EXERCISE OBJECTIVE
Filter the entries for lines with the word "preserves".

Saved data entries
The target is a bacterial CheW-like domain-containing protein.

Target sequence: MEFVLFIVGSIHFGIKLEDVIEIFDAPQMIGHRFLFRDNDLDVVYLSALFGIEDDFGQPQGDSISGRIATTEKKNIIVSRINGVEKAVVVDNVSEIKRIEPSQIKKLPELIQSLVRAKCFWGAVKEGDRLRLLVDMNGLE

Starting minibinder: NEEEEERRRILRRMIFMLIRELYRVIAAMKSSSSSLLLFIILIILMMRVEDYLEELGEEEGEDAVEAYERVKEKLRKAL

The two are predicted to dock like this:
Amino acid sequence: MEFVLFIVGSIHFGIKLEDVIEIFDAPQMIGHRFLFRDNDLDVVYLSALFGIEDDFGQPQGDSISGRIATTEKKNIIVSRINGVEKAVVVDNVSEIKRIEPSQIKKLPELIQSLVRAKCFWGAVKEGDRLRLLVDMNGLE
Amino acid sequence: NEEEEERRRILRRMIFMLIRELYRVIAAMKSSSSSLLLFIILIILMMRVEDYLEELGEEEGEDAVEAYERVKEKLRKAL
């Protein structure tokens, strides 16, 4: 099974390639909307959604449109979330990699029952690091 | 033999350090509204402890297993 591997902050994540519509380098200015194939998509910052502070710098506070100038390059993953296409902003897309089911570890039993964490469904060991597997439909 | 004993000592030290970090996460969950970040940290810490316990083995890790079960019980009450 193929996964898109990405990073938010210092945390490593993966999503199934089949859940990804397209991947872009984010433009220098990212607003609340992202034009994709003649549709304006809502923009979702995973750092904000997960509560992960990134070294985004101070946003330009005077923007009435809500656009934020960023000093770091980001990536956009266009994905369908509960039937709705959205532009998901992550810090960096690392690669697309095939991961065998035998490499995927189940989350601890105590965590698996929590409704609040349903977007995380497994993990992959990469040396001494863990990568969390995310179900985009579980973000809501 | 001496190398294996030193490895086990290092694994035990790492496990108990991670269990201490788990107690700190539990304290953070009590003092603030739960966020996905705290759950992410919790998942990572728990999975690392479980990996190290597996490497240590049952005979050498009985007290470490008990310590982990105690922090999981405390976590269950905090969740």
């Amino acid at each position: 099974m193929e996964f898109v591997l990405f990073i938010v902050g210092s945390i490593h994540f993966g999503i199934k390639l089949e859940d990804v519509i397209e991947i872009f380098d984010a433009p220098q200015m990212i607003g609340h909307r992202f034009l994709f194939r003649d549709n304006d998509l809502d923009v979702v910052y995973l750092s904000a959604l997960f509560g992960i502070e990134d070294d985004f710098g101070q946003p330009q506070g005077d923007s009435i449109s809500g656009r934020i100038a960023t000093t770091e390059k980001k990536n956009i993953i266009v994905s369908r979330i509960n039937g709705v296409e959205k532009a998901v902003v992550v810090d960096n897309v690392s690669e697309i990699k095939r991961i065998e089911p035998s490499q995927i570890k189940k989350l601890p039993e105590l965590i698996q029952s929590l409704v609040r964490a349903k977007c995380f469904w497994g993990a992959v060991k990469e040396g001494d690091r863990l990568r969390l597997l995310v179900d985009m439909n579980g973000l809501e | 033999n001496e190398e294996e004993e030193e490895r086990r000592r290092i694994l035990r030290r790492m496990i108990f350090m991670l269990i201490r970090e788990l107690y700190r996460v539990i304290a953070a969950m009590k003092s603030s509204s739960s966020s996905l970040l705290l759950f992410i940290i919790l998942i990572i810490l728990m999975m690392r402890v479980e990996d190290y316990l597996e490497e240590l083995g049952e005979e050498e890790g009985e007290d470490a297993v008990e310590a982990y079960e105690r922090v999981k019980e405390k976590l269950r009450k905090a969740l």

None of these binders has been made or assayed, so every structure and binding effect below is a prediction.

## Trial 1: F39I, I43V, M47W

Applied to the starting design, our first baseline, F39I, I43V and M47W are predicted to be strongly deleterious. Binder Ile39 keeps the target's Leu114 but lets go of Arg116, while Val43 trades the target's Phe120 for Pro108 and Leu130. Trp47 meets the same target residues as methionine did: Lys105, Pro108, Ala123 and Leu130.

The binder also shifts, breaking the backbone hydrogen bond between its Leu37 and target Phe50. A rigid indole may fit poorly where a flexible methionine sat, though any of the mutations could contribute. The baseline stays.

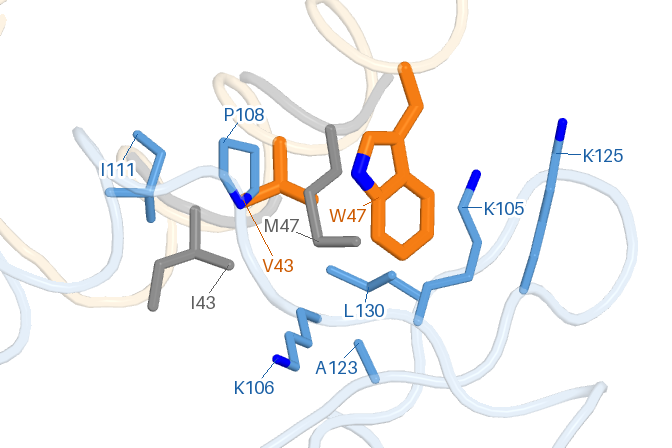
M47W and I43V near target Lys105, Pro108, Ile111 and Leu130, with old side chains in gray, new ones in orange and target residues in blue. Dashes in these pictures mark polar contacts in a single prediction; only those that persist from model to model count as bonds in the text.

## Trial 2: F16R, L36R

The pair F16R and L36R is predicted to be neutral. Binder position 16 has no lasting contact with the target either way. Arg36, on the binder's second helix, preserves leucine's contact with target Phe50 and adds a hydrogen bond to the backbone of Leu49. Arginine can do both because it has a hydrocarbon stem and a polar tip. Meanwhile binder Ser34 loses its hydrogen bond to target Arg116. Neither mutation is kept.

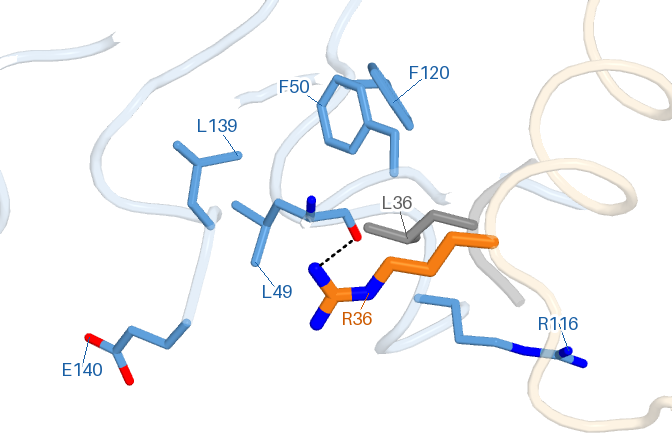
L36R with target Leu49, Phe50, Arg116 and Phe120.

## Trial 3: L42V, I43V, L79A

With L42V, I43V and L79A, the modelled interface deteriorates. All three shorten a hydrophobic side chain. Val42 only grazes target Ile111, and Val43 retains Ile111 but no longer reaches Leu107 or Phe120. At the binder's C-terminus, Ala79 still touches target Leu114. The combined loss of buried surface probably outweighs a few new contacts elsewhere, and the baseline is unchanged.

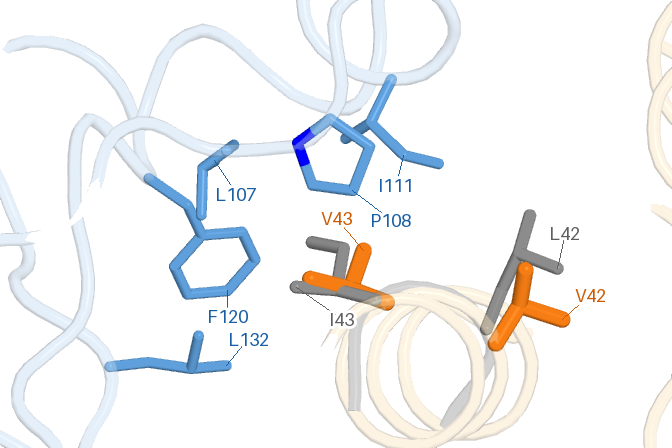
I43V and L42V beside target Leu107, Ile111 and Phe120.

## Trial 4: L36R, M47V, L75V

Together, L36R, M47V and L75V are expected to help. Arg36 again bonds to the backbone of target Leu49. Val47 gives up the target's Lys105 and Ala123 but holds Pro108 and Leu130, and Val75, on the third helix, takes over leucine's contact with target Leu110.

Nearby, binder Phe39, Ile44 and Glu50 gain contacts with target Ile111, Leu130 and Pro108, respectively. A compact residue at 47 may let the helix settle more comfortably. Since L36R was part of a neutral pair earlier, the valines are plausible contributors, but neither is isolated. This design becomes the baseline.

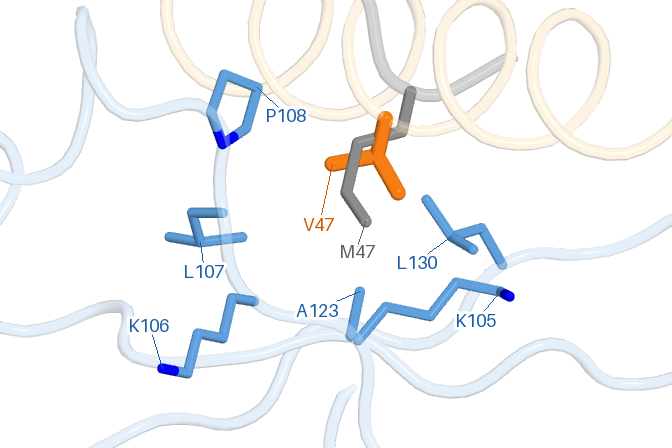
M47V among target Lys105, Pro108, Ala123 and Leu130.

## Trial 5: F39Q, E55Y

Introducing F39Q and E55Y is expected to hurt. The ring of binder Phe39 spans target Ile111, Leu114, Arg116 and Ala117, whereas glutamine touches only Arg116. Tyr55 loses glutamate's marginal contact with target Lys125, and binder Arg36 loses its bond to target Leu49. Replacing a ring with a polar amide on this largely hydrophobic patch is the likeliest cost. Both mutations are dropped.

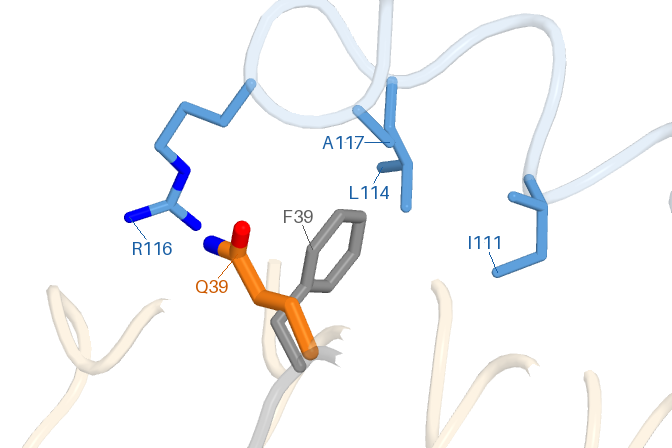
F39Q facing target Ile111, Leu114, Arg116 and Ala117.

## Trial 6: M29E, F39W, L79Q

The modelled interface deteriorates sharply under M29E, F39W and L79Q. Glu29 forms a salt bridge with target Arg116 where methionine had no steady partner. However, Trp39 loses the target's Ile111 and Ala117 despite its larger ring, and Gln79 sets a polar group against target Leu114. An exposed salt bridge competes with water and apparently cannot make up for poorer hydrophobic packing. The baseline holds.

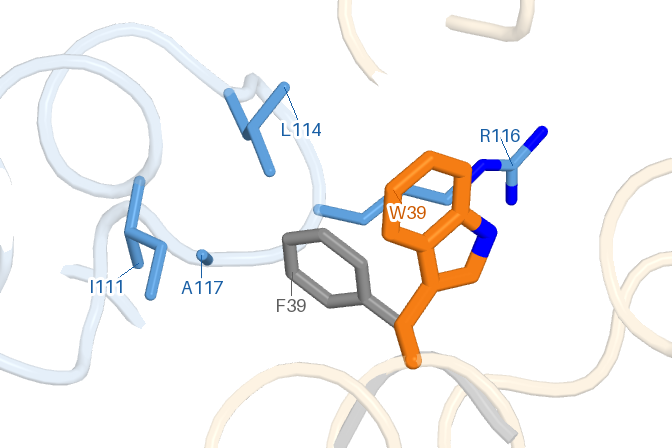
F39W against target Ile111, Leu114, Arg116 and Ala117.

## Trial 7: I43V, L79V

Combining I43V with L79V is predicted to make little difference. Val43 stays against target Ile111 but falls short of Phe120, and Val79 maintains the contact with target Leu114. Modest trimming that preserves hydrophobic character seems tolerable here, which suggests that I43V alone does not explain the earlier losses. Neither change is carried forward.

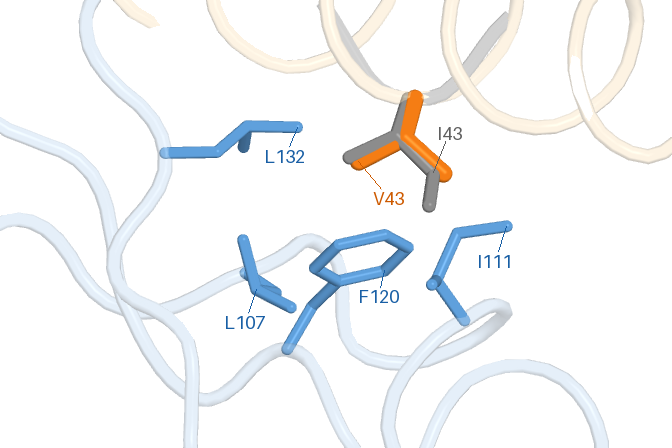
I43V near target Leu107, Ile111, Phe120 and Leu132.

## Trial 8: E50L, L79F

YOUR SOLUTION
The pair F16R and L36R is predicted to be neutral. Binder position 16 has no lasting contact with the target either way. Arg36, on the binder's second helix, preserves leucine's contact with target Phe50 and adds a hydrogen bond to the backbone of Leu49. Arginine can do both because it has a hydrocarbon stem and a polar tip. Meanwhile binder Ser34 loses its hydrogen bond to target Arg116. Neither mutation is kept.
Combining I43V with L79V is predicted to make little difference. Val43 stays against target Ile111 but falls short of Phe120, and Val79 maintains the contact with target Leu114. Modest trimming that preserves hydrophobic character seems tolerable here, which suggests that I43V alone does not explain the earlier losses. Neither change is carried forward.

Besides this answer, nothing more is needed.